# EXERCISE PROMPT
Please write out exactly, and only, the lines from the first in the material below to the line containing "Our target is", both included.

==== INPUT DATA ====

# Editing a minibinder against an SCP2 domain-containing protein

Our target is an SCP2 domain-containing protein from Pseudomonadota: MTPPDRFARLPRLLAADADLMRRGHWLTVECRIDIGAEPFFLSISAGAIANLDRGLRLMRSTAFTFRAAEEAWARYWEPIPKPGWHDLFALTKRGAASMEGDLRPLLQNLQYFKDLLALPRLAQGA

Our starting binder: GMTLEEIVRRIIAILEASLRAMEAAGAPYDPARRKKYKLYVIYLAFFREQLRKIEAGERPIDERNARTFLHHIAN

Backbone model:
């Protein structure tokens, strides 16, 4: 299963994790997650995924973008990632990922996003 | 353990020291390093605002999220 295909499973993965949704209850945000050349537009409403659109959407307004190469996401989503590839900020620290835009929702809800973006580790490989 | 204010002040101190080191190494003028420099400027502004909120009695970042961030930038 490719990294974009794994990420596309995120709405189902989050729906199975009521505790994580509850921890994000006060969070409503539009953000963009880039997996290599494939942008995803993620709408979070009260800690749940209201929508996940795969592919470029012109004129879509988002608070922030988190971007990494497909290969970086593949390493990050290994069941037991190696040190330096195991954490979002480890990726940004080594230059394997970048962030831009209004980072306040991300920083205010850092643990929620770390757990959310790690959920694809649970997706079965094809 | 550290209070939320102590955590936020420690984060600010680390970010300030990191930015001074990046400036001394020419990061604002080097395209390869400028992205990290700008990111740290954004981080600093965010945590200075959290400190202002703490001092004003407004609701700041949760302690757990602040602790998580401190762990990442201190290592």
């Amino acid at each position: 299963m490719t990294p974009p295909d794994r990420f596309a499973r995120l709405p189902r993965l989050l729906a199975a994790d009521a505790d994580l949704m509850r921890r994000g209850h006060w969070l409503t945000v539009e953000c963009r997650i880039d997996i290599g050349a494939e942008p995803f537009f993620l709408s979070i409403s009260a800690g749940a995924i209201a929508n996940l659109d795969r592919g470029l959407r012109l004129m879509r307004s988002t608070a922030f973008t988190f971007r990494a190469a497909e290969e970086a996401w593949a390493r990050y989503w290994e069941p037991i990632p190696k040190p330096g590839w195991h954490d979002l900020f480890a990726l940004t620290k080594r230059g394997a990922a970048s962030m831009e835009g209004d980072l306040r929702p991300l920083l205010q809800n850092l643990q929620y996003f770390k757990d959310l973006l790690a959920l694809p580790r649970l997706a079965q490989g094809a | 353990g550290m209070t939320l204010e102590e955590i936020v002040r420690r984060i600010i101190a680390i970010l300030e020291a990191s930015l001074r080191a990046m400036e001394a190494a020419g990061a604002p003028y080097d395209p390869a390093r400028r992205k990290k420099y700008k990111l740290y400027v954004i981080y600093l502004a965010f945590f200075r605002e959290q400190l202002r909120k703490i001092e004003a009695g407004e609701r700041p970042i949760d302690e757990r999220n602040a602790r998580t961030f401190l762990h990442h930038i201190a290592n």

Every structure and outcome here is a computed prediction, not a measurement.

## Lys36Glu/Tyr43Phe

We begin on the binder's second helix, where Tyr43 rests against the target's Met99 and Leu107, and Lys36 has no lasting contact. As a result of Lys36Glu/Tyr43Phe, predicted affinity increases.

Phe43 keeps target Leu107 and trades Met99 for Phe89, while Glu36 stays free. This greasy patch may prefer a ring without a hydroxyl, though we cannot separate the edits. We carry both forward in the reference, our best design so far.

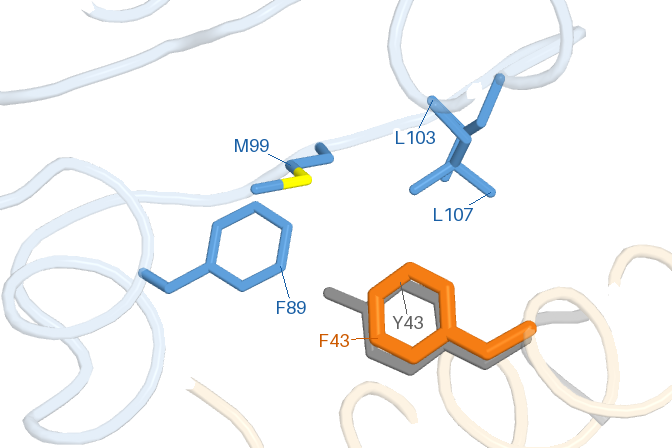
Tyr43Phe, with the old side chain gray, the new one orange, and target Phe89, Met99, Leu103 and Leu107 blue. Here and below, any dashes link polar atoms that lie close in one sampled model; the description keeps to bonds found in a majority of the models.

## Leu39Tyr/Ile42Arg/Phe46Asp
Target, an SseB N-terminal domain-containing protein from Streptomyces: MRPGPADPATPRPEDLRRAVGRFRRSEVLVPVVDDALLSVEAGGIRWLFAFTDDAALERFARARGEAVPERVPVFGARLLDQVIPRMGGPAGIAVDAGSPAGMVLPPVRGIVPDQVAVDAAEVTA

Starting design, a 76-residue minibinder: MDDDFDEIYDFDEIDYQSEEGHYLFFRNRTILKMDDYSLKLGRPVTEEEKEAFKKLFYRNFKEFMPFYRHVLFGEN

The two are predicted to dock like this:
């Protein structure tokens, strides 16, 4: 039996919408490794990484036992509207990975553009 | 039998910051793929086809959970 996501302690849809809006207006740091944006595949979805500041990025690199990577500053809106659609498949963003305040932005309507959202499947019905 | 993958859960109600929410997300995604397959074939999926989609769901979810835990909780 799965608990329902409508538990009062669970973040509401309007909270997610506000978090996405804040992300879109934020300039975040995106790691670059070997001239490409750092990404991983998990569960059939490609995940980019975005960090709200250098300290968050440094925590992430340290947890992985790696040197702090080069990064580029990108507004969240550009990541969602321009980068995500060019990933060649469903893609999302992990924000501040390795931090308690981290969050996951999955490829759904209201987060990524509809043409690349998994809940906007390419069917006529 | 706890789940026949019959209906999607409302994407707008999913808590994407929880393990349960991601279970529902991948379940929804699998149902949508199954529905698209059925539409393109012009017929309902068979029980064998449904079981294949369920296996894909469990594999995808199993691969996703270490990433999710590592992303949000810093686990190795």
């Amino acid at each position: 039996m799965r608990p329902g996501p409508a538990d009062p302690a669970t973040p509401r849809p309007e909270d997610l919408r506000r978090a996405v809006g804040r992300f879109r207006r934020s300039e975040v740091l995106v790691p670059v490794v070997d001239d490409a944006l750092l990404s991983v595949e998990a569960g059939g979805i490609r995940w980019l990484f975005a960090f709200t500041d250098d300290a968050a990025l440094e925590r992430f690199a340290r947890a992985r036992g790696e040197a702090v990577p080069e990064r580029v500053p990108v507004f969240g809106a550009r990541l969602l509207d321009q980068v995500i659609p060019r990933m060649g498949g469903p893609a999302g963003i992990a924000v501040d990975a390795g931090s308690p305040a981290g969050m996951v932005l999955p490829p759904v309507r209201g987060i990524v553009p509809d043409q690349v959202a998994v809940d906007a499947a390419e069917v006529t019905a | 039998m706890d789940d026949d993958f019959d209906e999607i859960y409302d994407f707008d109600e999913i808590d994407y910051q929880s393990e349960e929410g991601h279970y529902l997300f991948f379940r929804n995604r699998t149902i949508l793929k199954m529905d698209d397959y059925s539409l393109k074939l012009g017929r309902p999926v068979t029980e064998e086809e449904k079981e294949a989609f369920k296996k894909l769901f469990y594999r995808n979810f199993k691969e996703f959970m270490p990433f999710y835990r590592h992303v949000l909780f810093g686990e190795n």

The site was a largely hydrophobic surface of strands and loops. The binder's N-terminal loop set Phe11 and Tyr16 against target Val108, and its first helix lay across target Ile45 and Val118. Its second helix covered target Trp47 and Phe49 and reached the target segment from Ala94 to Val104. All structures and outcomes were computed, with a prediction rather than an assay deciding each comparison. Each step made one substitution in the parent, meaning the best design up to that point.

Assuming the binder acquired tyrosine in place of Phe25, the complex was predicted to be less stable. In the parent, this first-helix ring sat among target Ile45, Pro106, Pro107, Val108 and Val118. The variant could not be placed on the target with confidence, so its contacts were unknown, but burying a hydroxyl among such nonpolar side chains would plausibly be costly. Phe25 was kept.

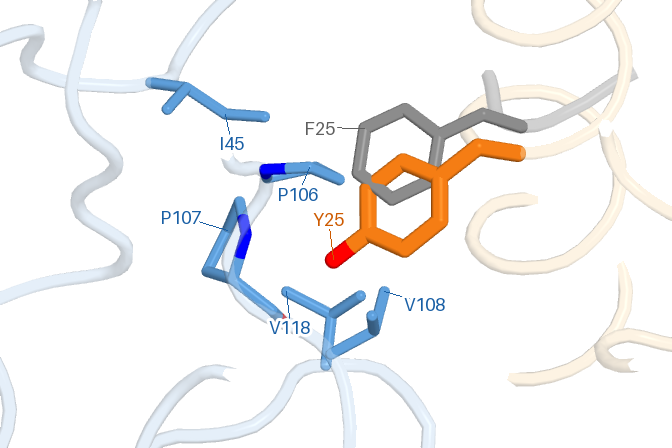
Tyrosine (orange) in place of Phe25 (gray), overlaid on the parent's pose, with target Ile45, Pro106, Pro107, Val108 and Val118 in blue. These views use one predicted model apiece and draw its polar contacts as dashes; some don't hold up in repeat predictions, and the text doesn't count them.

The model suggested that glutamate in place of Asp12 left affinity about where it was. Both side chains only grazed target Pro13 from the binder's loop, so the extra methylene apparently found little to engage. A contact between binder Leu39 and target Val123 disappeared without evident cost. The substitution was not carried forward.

====

# SOLUTION
# Editing a minibinder against an SCP2 domain-containing protein

Our target is an SCP2 domain-containing protein from Pseudomonadota: MTPPDRFARLPRLLAADADLMRRGHWLTVECRIDIGAEPFFLSISAGAIANLDRGLRLMRSTAFTFRAAEEAWARYWEPIPKPGWHDLFALTKRGAASMEGDLRPLLQNLQYFKDLLALPRLAQGA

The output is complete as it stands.